* Records for this exercise:
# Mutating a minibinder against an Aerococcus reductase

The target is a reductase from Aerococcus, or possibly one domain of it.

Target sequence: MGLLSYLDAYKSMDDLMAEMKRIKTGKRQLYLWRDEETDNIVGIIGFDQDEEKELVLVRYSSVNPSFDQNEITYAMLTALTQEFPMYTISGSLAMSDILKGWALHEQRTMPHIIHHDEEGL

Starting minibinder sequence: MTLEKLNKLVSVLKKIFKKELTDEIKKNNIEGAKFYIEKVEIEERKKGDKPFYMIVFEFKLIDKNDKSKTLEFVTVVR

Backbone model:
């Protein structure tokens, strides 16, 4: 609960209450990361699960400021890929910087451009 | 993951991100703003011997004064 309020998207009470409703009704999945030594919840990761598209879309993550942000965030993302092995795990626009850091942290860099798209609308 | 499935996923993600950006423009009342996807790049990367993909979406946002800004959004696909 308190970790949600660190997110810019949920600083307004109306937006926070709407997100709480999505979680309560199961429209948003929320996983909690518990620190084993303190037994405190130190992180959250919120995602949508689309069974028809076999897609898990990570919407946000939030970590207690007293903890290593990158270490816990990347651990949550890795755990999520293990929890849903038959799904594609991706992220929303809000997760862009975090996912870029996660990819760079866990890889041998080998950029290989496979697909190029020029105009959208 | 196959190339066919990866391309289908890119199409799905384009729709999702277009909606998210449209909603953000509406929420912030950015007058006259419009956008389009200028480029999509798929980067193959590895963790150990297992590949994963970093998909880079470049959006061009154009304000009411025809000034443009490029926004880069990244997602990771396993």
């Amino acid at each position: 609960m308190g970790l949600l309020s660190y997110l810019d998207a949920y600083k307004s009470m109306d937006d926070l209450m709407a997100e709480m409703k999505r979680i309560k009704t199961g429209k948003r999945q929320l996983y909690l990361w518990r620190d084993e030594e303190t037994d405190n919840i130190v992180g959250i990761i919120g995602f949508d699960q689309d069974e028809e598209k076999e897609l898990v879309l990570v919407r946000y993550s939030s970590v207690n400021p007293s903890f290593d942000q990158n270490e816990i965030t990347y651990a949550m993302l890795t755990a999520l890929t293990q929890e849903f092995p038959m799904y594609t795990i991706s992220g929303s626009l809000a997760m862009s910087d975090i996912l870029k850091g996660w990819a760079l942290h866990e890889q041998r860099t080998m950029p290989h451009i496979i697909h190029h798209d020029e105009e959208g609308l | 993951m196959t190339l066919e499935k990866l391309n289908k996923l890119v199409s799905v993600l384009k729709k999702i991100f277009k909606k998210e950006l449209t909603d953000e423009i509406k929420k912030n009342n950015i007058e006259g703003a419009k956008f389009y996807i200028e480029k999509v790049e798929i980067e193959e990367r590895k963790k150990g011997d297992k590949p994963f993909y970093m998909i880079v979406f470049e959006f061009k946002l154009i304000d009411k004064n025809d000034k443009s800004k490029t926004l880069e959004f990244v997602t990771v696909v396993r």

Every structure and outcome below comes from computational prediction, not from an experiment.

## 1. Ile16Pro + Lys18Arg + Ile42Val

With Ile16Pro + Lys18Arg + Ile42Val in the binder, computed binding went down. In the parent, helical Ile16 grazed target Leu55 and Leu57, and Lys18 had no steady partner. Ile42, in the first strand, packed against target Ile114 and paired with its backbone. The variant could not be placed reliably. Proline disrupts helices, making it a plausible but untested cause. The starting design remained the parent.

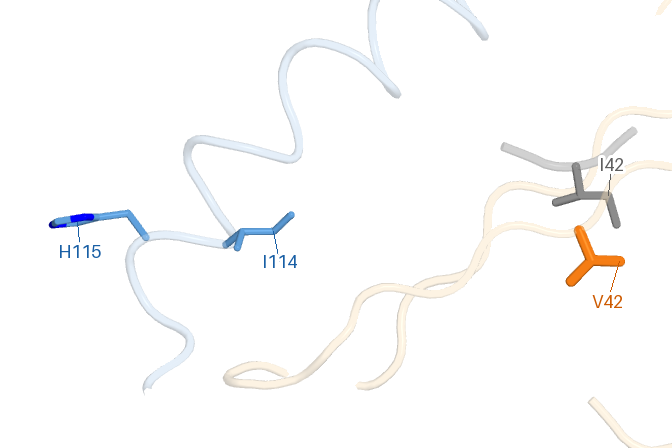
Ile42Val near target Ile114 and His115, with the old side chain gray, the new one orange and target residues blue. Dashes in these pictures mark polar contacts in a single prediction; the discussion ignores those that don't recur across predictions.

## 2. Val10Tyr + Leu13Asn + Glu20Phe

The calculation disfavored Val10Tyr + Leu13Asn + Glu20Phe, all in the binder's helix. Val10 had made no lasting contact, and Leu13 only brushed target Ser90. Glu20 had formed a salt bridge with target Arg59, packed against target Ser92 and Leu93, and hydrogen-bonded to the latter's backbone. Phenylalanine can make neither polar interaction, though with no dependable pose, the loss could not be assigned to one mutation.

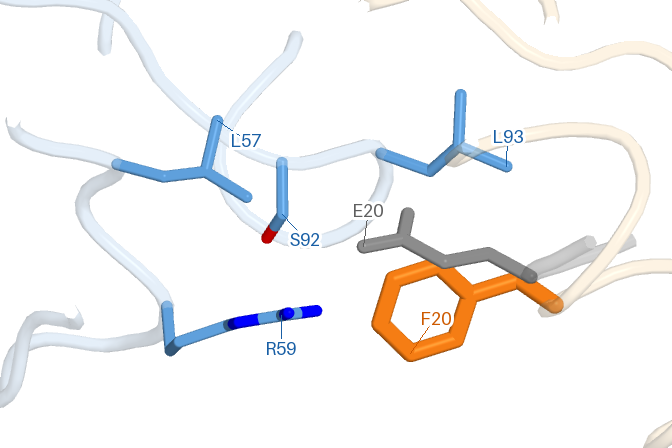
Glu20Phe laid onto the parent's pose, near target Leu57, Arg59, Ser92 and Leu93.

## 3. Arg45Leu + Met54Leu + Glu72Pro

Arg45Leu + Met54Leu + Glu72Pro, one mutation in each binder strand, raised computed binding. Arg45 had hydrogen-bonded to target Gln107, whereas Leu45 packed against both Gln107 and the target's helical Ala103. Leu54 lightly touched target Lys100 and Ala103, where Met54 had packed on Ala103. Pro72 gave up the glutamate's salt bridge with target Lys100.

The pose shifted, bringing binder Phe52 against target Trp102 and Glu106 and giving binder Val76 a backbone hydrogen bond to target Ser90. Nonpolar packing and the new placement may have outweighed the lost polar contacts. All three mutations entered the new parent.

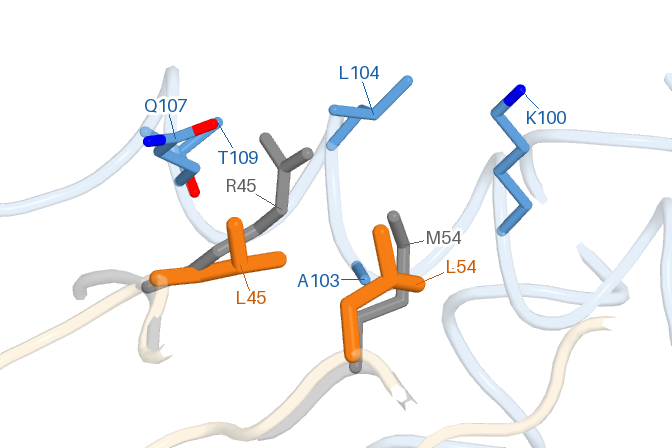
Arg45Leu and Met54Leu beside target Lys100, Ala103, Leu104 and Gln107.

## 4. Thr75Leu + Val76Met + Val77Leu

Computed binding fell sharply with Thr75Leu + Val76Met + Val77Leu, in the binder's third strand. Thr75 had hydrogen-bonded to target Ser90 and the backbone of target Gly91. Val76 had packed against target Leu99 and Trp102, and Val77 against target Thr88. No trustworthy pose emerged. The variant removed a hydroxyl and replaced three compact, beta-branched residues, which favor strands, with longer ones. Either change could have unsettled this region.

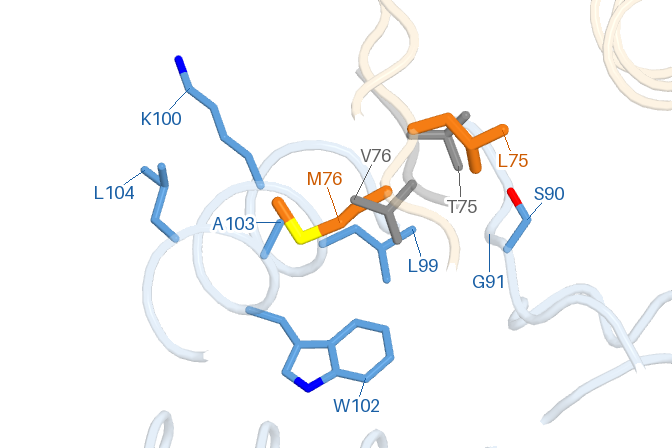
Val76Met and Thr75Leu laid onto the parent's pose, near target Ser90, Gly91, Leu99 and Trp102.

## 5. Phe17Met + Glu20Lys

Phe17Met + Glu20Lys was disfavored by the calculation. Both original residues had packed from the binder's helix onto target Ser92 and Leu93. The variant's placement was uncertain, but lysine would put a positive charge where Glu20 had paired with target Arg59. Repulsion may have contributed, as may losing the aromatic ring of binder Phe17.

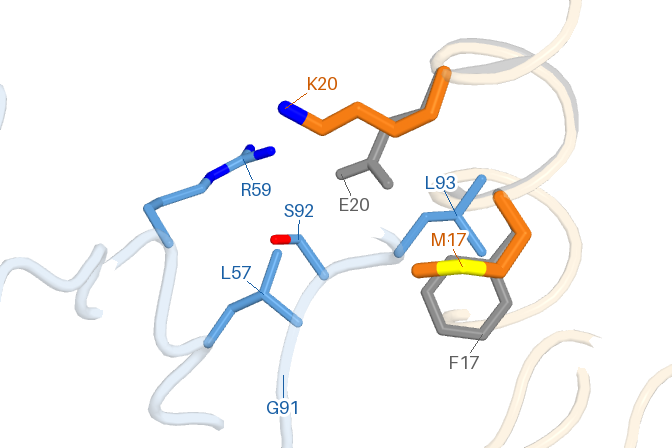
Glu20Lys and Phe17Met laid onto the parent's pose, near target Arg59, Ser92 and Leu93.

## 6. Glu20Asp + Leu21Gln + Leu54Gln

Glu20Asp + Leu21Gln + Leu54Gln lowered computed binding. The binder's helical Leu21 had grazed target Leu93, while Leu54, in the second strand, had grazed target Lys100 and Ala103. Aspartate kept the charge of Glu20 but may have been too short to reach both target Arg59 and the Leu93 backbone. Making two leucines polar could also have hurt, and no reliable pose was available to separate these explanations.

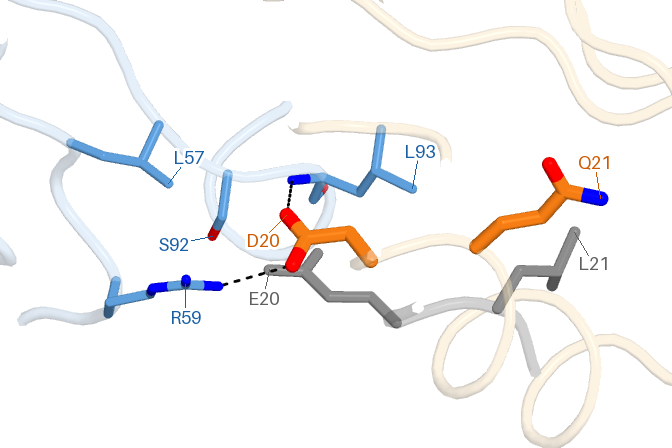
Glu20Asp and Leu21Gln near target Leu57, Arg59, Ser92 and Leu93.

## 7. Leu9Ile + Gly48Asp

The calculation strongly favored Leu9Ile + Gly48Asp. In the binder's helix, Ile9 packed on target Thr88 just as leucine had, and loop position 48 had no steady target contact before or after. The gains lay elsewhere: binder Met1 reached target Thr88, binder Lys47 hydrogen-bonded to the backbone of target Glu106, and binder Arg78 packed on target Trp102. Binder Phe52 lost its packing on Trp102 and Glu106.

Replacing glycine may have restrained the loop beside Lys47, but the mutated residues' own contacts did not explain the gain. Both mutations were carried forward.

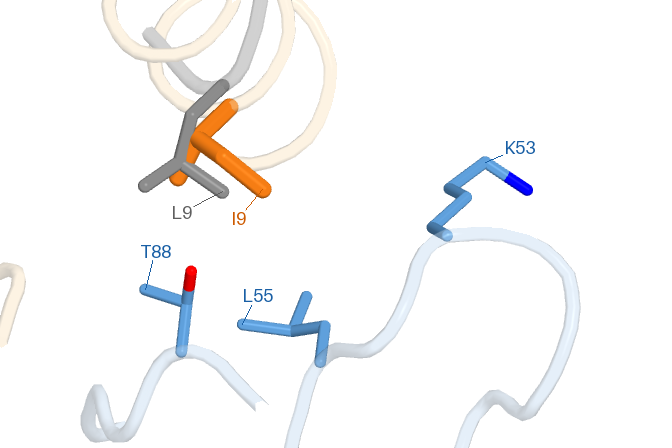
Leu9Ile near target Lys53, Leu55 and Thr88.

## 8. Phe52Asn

* What you have to do: Taking the entries above, write out exactly the lines starting with the line containing "Ile42Val near target" and going on through the line containing "## 2. Val10Tyr + Leu13Asn + Glu20Phe", both included, and nothing else.

* Solution to the problem:
Ile42Val near target Ile114 and His115, with the old side chain gray, the new one orange and target residues blue. Dashes in these pictures mark polar contacts in a single prediction; the discussion ignores those that don't recur across predictions.

## 2. Val10Tyr + Leu13Asn + Glu20Phe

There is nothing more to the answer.